Arrival is adapted from Ted Chiang’s short story The Story of Us, which means it’s not a wholly original idea, but in a Hollywood wasteland littered with failed YA adaptations and sequels nobody asked for, a fairly obscure short story doesn’t exactly qualify as valuable IP. The same can be said for last year’s runaway hit, The Martian, Ridley Scott’s zippy space odyssey about an astronaut (Matt Damon) stranded on Mars. That movie, which did get nominated for Best Picture and grossed $630 million globally, was based on Andy Weir’s 2011 novella of the same name and was a risk for 20th Century Fox, the studio behind the movie. Before The Martian, Ridley Scott made the disastrous flop Exodus: Gods and Kings, and Matt Damon, movie star that he is, doesn’t always guarantee butts in seats (see: We Bought a Zoo). What audiences responded to was the movie’s space-age optimism and the pristine execution of its out-there concept.   

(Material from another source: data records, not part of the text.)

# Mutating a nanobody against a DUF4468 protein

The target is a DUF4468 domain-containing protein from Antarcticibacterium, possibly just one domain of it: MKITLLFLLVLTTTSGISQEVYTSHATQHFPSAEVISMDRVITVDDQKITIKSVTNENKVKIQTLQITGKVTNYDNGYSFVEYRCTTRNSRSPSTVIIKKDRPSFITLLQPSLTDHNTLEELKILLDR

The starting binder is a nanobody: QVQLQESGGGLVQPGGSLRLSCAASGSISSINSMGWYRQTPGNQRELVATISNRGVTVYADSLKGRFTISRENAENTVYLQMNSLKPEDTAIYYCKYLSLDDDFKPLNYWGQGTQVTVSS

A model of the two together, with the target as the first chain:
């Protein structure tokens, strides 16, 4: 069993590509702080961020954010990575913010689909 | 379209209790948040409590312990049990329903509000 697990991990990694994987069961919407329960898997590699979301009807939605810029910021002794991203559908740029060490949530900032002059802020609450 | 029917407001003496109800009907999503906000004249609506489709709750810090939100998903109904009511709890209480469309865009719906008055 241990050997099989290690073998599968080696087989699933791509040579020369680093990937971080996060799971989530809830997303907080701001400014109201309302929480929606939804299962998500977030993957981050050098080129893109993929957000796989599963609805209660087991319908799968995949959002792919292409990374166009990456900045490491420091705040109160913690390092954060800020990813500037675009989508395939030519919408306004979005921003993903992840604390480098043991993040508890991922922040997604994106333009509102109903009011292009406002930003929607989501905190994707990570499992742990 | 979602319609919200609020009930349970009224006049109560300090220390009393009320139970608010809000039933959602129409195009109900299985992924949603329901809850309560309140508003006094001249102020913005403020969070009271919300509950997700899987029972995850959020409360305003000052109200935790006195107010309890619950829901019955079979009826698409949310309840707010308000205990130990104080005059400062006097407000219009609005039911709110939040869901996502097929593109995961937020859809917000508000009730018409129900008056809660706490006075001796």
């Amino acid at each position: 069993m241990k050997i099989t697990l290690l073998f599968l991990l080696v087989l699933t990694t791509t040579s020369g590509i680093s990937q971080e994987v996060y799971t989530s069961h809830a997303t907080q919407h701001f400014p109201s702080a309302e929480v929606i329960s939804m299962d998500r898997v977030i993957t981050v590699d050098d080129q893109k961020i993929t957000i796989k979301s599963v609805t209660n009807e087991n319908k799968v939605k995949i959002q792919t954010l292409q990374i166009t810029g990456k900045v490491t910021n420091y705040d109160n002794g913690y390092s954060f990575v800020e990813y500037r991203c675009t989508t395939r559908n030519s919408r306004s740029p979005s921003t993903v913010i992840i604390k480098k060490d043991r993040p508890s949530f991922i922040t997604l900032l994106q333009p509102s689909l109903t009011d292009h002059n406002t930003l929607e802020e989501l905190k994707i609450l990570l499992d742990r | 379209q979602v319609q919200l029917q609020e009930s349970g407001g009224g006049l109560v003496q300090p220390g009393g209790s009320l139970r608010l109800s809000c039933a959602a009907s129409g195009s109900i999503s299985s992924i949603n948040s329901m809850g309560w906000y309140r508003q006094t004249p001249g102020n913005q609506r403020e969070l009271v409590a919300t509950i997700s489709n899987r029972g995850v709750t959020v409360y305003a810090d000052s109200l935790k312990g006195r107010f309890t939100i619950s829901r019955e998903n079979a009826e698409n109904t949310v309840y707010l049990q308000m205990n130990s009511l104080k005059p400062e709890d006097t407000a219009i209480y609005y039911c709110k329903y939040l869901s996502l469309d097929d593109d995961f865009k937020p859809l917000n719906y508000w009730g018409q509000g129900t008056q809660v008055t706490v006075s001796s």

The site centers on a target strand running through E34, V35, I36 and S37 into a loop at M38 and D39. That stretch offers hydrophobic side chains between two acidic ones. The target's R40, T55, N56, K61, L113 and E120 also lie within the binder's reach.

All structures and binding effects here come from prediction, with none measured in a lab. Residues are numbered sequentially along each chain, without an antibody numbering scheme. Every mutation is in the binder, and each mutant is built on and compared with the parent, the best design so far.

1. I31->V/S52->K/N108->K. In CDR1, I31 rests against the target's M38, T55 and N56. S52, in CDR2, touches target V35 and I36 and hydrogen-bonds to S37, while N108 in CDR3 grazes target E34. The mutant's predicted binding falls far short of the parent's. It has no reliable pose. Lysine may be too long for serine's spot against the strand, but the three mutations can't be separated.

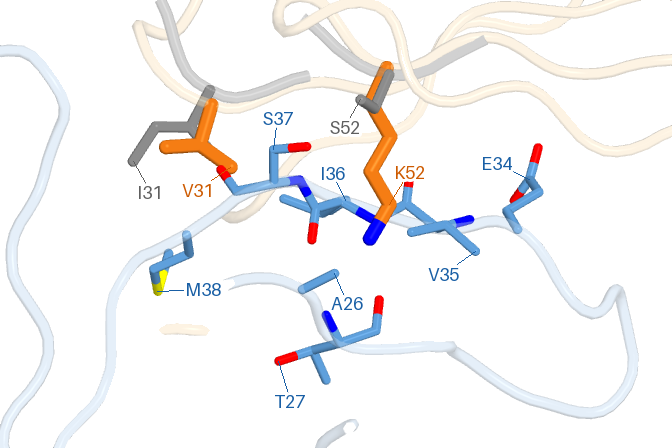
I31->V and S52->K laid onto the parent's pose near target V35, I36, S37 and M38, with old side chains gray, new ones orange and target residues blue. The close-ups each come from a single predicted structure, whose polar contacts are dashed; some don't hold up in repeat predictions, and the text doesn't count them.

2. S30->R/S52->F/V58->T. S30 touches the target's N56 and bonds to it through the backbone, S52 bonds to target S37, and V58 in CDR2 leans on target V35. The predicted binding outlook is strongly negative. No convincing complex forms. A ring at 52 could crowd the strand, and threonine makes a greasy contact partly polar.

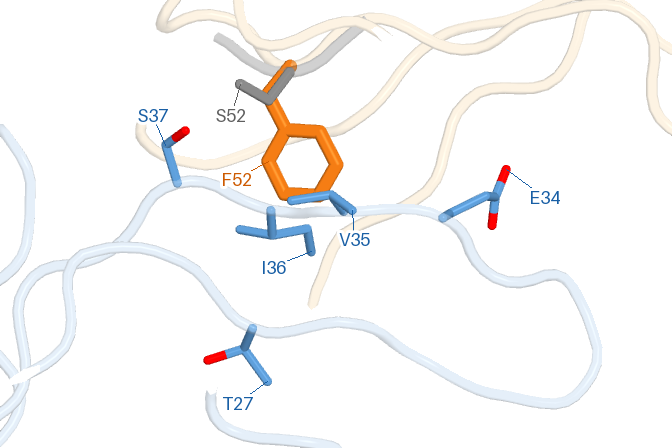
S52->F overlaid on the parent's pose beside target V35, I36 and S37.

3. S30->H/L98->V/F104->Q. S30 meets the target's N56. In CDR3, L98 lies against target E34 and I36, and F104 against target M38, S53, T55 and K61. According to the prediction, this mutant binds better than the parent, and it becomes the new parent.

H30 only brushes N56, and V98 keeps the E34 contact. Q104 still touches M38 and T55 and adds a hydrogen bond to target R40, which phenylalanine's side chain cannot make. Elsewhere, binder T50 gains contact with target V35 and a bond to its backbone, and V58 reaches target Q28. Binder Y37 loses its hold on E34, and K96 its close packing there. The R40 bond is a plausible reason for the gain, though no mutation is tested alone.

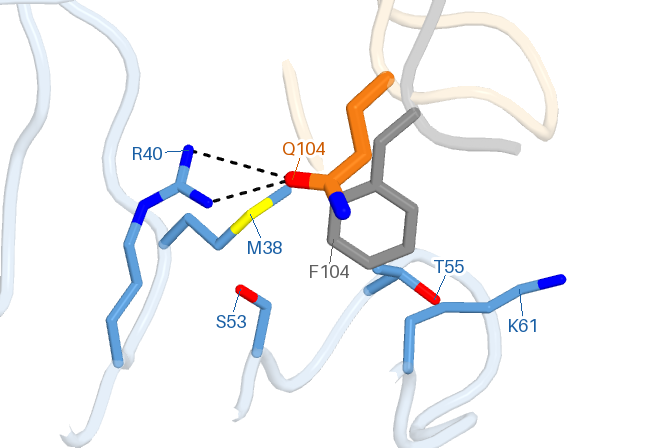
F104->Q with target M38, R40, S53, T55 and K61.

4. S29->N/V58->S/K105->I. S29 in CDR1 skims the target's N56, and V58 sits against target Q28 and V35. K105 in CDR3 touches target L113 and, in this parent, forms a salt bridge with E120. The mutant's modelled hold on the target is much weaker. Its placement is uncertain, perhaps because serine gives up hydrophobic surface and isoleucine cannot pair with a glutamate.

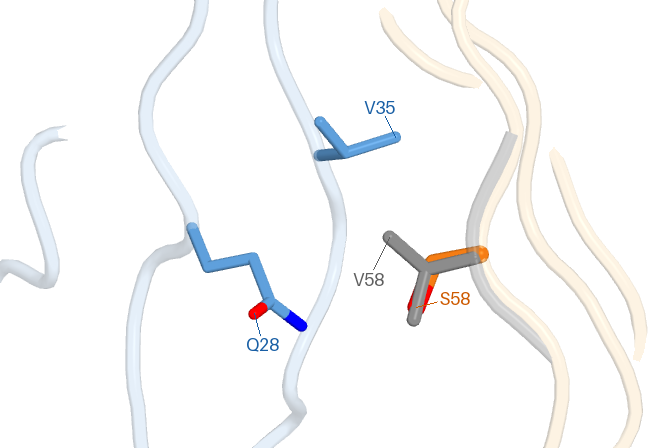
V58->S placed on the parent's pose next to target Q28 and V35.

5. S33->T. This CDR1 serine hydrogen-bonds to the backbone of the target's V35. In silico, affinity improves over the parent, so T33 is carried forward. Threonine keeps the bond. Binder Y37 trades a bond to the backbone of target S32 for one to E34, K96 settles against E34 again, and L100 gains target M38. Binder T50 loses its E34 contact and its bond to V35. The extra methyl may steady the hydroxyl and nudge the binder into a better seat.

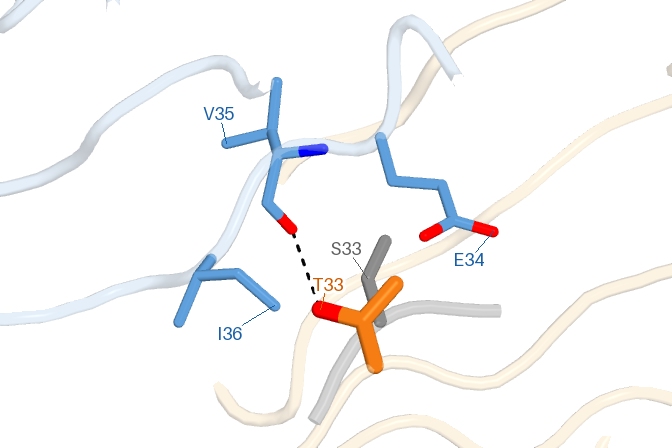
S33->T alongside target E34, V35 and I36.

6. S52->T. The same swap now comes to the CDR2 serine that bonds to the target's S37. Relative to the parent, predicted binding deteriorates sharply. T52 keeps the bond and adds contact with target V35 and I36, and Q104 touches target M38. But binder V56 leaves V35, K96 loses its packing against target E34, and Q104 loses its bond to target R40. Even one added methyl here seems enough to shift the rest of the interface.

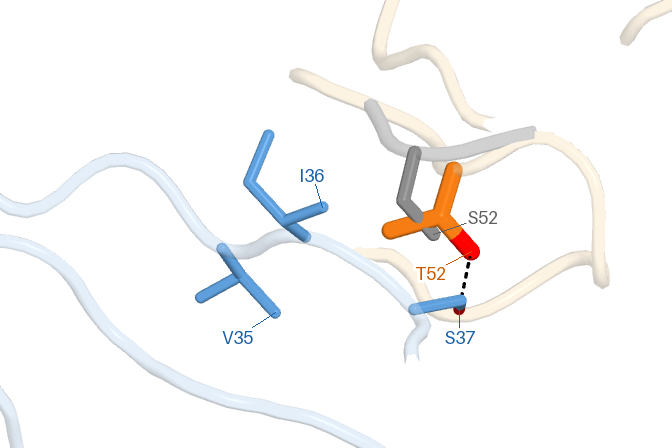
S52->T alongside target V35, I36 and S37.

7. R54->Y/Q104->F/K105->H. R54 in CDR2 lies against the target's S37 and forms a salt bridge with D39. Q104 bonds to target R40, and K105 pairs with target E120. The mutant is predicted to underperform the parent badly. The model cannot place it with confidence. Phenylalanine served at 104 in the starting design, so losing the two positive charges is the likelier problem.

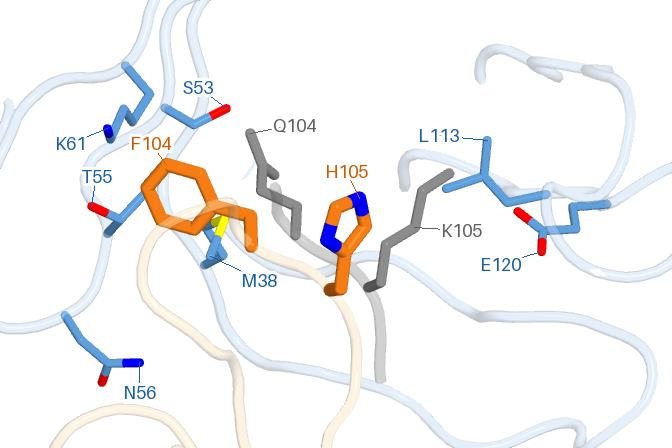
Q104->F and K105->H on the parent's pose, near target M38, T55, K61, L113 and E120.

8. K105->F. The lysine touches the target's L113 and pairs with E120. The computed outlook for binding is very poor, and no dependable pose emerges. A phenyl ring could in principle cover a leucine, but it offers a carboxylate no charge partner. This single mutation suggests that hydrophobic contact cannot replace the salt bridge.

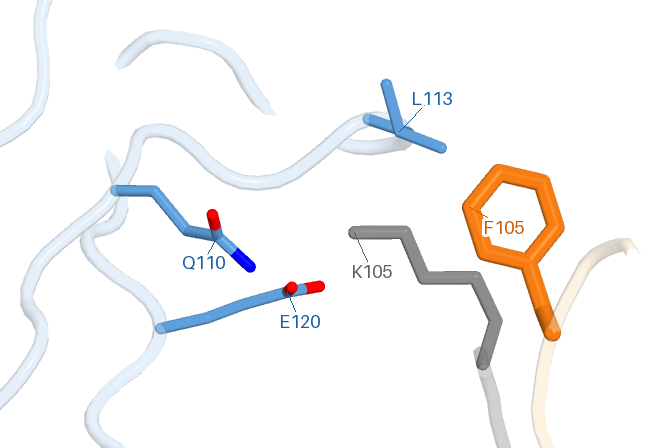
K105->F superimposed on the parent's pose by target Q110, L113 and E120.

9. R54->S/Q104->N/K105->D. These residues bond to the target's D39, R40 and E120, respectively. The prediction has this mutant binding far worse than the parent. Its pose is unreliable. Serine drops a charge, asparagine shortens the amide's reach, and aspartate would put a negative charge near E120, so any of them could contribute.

Last year also introduced audiences to Ava, the alluring AI at the center of Alex Garland’s surprise hit Ex Machina. Garland, who wrote and directed the contained sci-fi thriller, packed his movie with big ideas about what it means to be human, while also delivering more traditional killer robot genre thrills. Ex Machina only grossed $37 million at the global box office, but with a budget of just $15 million was still considered a hit. Garland’s follow-up, next year’s Annihilation, is another original sci-fi idea that stars Natalie Portman as a biologist who heads an expedition into an environmental disaster zone where, if the title is any indication, things go horribly wrong.

You could argue that this trend toward serious sci-fi began in 2013 when Alfonso Cuaron’s Gravity became a success story on every level. The Mexican director’s uncompromising vision of an astronaut (Sandra Bullock) lost in space paid off in the form of more than $700 million at the global box office and 10 Oscar nominations. An original idea cleans up with both audiences and critics? Unless your name is James Cameron, this almost never happens. The following year, Christopher Nolan brought audiences back to the cosmos with Interstellar, a poignant family drama and heady metaphysical exploration disguised as a mass-audience space odyssey. It was another original sci-fi concept that catered to more serious-minded audiences and proved that movies asking Big Questions, ones that aren’t afraid to confound and challenge audiences, have a place at the multiplex, as long as they reach for the stars.